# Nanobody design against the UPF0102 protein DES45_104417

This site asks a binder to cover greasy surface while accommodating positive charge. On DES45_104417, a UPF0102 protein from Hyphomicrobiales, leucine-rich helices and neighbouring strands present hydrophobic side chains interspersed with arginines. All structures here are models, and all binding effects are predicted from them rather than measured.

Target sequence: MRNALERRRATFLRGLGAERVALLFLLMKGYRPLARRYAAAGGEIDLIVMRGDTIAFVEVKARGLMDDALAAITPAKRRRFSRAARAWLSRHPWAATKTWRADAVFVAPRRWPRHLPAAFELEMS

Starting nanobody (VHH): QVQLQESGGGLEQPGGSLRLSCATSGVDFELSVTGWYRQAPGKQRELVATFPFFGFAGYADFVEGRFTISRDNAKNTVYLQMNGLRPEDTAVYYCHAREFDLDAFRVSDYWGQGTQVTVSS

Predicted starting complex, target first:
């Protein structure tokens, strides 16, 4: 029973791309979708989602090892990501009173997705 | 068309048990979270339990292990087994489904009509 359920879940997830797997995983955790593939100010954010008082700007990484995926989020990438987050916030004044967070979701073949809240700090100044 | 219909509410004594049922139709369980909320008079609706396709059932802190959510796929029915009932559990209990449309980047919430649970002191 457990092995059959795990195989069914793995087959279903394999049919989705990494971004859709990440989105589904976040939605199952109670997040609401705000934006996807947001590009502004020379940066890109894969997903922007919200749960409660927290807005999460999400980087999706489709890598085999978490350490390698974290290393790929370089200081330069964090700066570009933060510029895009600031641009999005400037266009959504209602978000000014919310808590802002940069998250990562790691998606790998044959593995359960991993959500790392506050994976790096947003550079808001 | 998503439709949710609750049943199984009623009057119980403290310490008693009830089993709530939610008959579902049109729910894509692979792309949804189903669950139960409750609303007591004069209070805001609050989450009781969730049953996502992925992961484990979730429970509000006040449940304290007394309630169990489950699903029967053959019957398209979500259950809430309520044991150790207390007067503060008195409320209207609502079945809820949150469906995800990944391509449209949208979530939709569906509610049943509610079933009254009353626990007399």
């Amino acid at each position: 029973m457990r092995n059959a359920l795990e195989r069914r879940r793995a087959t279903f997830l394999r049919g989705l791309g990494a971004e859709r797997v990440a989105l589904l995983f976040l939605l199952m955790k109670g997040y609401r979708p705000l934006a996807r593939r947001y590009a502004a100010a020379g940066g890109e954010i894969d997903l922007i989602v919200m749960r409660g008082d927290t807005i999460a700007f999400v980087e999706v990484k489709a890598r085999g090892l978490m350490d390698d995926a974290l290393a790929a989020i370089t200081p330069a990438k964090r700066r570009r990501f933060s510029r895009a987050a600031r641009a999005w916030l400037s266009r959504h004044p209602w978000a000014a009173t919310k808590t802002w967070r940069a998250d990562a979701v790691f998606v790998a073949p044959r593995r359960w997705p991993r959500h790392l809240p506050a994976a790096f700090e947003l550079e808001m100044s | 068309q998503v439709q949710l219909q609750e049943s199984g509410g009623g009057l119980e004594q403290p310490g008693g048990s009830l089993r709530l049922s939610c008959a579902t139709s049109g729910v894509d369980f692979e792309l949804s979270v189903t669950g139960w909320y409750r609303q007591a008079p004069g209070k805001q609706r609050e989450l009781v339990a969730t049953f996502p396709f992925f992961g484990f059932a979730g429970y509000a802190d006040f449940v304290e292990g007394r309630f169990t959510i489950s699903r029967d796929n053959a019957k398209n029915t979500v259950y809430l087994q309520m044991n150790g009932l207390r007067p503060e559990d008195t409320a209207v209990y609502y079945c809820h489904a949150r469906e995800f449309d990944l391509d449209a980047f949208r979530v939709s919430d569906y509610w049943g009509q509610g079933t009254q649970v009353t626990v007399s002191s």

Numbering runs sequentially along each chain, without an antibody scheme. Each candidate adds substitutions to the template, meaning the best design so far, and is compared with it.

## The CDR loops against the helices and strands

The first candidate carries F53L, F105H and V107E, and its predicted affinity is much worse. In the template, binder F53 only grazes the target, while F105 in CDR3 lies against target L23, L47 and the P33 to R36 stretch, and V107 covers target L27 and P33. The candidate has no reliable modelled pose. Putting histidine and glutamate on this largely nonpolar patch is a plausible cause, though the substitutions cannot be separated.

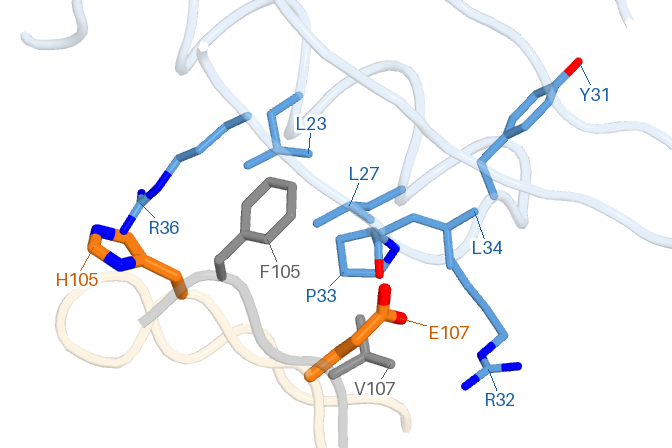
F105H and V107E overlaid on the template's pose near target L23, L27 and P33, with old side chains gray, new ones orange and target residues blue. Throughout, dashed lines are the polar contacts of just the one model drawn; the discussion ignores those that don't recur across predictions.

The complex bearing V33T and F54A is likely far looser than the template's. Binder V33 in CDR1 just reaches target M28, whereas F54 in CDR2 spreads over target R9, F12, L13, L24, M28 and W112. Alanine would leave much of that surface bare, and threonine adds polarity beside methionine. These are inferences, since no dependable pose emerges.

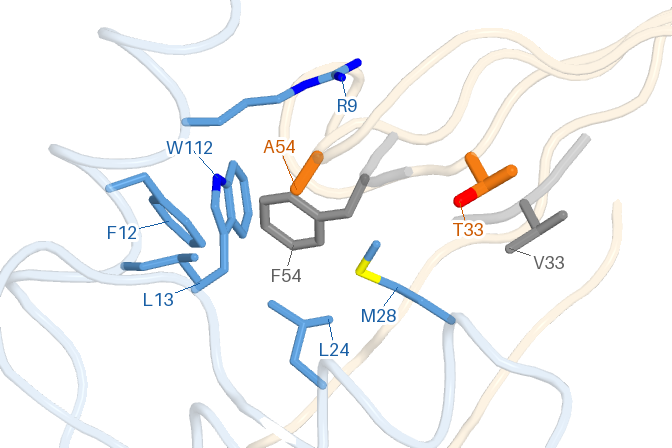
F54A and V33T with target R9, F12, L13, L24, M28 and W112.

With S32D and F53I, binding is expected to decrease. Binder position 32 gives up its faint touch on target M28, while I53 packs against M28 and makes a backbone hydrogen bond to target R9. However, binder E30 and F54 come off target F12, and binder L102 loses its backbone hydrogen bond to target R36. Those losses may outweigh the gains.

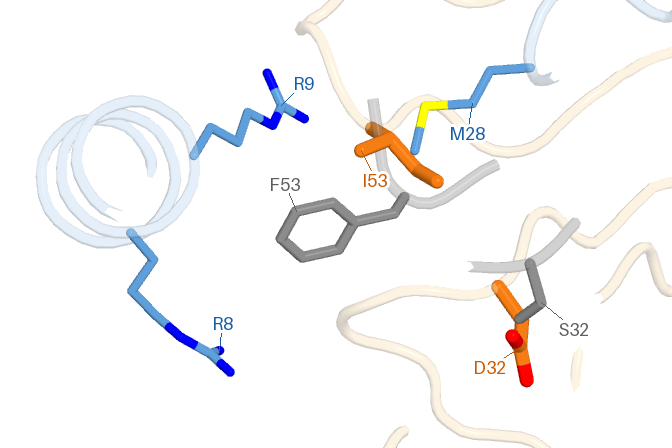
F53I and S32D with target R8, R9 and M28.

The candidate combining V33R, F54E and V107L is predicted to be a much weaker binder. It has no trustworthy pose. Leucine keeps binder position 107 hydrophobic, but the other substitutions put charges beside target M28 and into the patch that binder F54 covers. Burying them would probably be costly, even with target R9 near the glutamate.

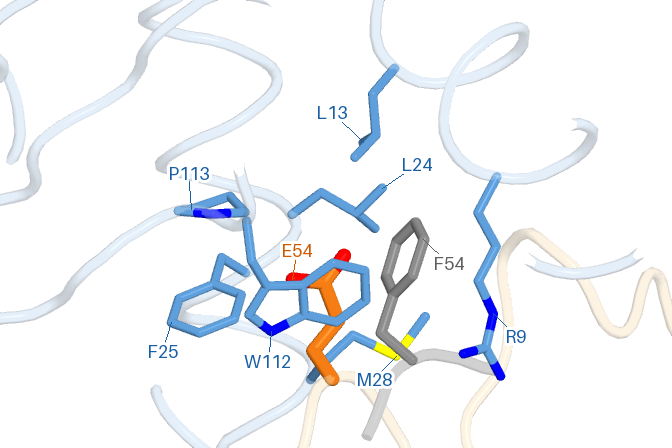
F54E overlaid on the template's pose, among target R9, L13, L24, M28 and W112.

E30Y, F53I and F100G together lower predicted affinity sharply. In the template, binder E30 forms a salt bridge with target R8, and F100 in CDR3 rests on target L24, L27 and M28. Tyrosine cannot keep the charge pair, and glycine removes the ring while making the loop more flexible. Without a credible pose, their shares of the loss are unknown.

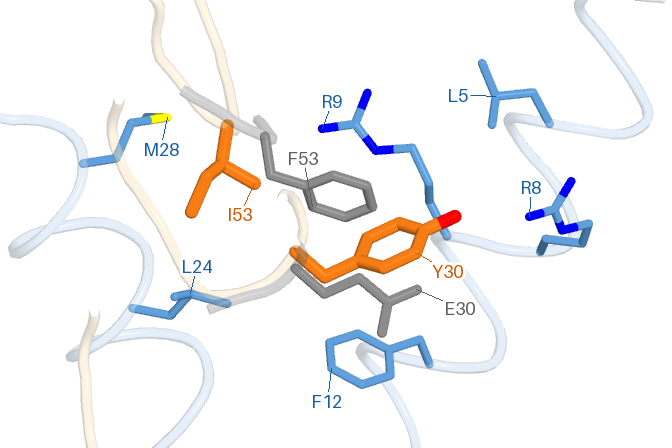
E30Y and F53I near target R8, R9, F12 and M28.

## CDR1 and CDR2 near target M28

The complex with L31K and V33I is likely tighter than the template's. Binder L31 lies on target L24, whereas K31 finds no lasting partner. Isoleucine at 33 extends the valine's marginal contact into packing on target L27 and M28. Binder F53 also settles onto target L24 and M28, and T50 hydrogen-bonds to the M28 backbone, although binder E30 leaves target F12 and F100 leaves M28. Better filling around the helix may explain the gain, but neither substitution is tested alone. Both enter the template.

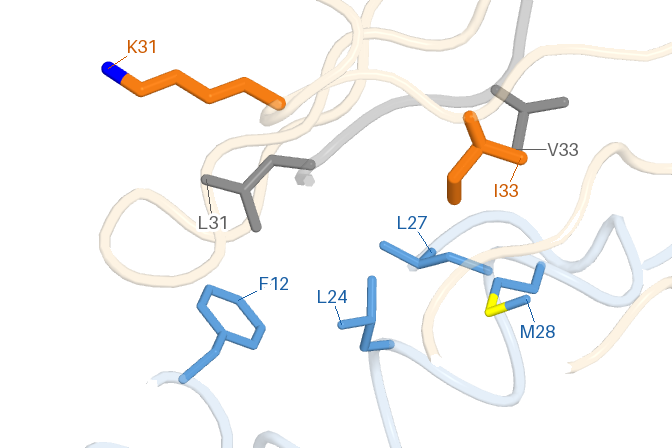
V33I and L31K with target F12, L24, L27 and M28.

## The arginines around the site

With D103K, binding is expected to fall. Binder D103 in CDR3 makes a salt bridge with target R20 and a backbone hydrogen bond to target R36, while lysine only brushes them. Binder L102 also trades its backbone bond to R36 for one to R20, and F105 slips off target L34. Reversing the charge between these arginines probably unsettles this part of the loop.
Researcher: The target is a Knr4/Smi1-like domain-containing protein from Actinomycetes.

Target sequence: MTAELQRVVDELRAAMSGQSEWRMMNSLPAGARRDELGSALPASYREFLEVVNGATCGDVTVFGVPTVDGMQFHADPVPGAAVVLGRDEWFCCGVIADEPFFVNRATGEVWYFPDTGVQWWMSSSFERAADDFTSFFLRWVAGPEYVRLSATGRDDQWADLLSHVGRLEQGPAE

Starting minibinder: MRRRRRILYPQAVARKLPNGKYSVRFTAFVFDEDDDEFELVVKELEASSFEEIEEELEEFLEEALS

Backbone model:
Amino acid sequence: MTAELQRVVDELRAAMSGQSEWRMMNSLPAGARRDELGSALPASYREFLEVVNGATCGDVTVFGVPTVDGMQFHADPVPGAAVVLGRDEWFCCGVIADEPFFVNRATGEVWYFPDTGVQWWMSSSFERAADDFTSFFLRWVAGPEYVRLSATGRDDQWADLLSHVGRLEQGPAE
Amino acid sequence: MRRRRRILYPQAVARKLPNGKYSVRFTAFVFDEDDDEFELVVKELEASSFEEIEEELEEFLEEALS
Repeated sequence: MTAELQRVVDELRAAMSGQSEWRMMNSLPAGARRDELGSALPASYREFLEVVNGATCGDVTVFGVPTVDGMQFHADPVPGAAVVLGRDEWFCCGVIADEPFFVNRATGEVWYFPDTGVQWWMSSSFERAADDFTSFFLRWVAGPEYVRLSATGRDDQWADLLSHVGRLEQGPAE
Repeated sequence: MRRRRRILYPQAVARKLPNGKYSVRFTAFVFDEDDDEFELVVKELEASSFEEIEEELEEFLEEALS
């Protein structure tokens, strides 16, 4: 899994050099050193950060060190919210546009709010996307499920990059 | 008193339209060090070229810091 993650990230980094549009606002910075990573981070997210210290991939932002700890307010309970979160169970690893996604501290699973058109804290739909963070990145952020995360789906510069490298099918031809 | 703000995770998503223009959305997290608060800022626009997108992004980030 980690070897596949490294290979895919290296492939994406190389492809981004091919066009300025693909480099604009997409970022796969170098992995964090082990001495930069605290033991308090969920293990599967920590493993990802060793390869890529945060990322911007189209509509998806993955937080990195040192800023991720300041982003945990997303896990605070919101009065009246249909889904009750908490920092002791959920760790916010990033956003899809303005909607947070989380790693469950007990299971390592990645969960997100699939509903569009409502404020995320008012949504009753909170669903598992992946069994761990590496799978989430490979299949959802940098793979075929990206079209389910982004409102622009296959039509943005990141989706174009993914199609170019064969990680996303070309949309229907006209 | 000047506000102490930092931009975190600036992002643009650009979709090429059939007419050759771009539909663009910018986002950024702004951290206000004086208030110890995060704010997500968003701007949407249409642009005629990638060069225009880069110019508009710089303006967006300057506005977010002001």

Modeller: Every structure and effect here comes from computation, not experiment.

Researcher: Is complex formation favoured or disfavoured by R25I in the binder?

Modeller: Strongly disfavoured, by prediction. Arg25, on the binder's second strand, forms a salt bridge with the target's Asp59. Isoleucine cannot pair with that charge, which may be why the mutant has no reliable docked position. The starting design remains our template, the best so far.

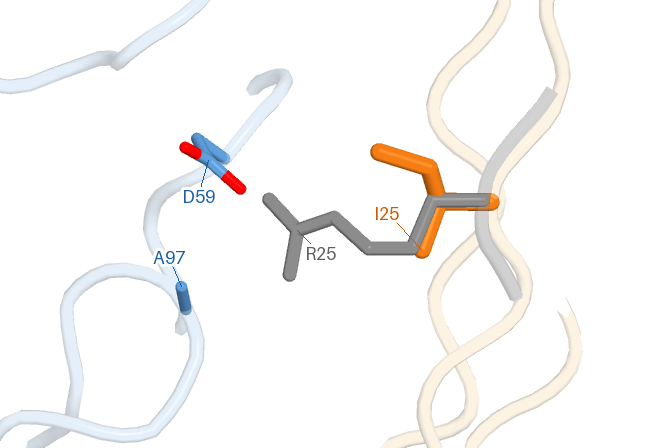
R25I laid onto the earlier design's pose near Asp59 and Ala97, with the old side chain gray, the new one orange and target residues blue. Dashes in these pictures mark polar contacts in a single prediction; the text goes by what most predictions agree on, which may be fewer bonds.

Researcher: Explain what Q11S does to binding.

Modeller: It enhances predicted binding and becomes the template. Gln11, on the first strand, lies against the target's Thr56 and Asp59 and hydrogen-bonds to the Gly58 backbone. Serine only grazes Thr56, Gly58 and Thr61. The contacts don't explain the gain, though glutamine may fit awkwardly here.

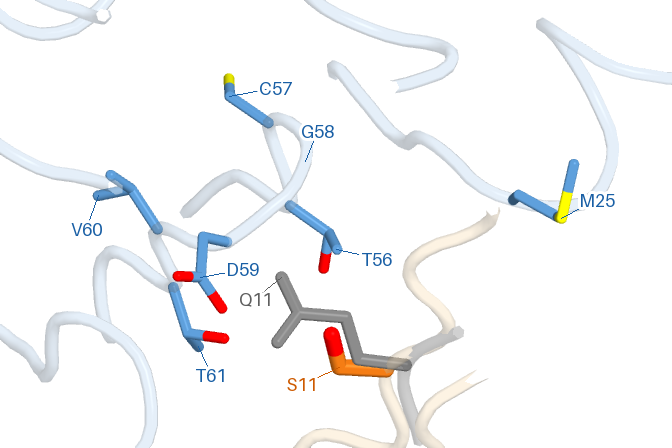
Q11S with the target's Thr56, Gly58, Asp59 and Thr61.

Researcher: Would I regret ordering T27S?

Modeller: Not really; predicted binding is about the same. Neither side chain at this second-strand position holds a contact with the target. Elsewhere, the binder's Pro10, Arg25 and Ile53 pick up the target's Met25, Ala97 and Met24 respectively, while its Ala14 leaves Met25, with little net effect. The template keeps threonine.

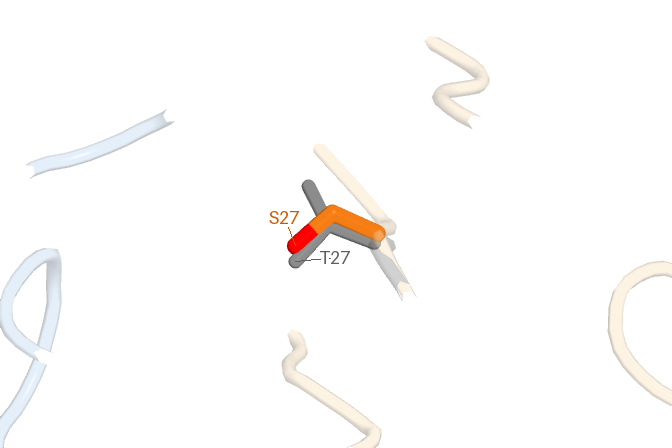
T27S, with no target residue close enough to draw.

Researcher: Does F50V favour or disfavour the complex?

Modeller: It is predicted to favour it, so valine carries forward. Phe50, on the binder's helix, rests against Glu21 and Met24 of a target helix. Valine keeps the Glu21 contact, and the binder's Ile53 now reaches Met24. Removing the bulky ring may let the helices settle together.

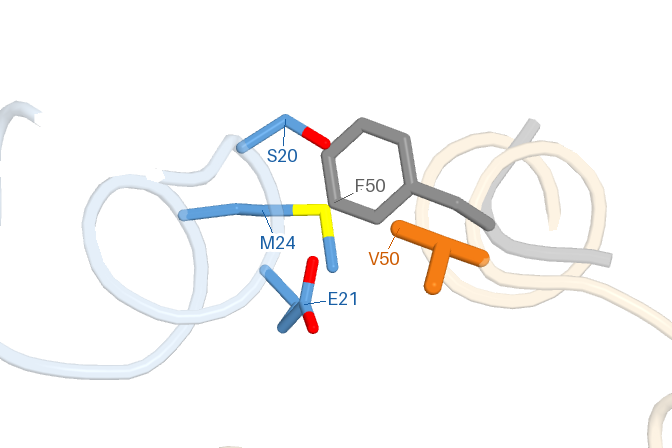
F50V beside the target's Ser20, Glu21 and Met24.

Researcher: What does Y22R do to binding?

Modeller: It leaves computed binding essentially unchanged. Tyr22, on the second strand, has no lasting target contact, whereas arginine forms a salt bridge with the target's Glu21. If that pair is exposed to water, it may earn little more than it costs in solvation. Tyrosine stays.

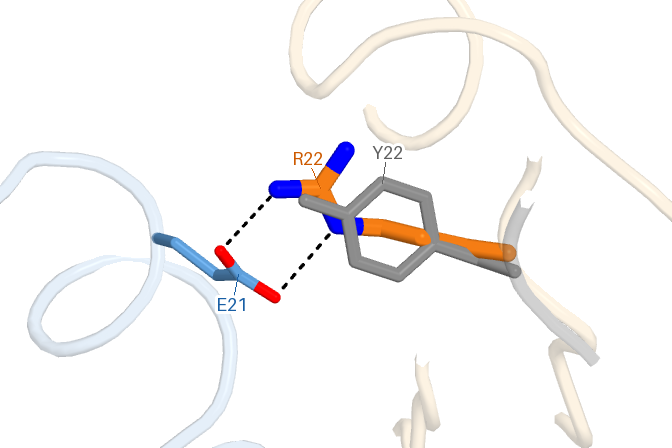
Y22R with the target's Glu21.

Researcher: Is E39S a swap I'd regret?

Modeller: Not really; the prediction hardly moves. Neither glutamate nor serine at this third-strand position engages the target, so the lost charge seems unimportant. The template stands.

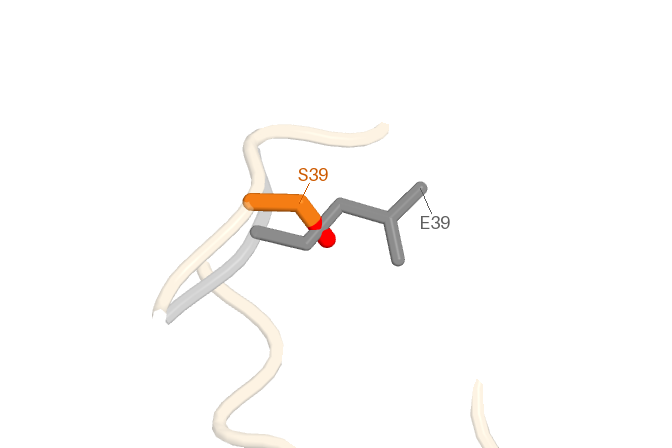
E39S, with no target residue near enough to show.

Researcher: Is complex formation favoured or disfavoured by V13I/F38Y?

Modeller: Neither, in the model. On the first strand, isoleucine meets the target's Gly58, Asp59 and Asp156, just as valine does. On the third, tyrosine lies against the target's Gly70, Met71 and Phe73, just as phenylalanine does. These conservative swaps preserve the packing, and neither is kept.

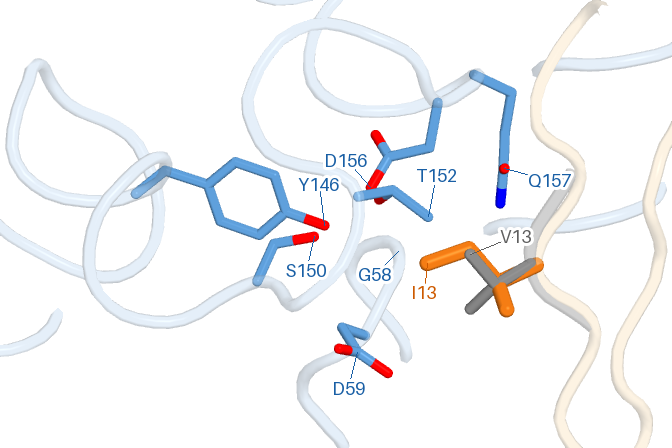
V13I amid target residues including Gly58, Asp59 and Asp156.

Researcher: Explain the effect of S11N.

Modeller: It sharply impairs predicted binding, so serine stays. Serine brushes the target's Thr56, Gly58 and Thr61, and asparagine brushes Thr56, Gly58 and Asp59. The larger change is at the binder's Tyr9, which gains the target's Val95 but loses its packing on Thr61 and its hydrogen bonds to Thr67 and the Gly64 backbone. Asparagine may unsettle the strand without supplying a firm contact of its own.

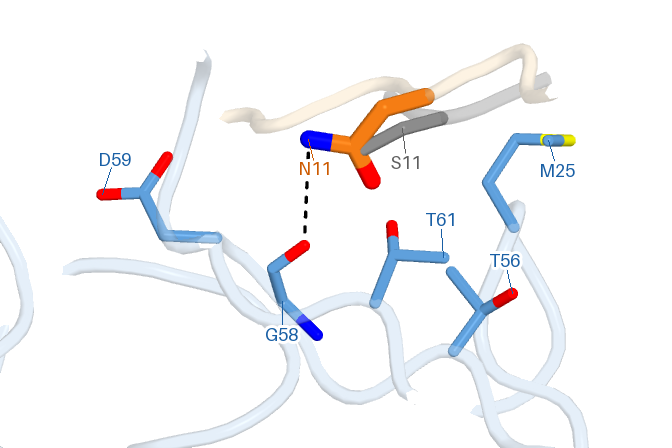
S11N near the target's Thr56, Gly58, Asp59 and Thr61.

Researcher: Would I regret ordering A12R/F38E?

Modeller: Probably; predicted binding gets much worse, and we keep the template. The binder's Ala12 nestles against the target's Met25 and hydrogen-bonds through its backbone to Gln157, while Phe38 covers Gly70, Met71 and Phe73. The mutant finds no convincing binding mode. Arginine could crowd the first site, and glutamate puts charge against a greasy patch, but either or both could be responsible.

* [Brief]:
From the listing above, return every line that carries the string "MRRRRRILYPQAVARKLPNGKYSVRFTAFVFDEDDDEFELVVKELEASSFEEIEEELEEFLEEALS".

* [Task output]:
Starting minibinder: MRRRRRILYPQAVARKLPNGKYSVRFTAFVFDEDDDEFELVVKELEASSFEEIEEELEEFLEEALS
Amino acid sequence: MRRRRRILYPQAVARKLPNGKYSVRFTAFVFDEDDDEFELVVKELEASSFEEIEEELEEFLEEALS
Repeated sequence: MRRRRRILYPQAVARKLPNGKYSVRFTAFVFDEDDDEFELVVKELEASSFEEIEEELEEFLEEALS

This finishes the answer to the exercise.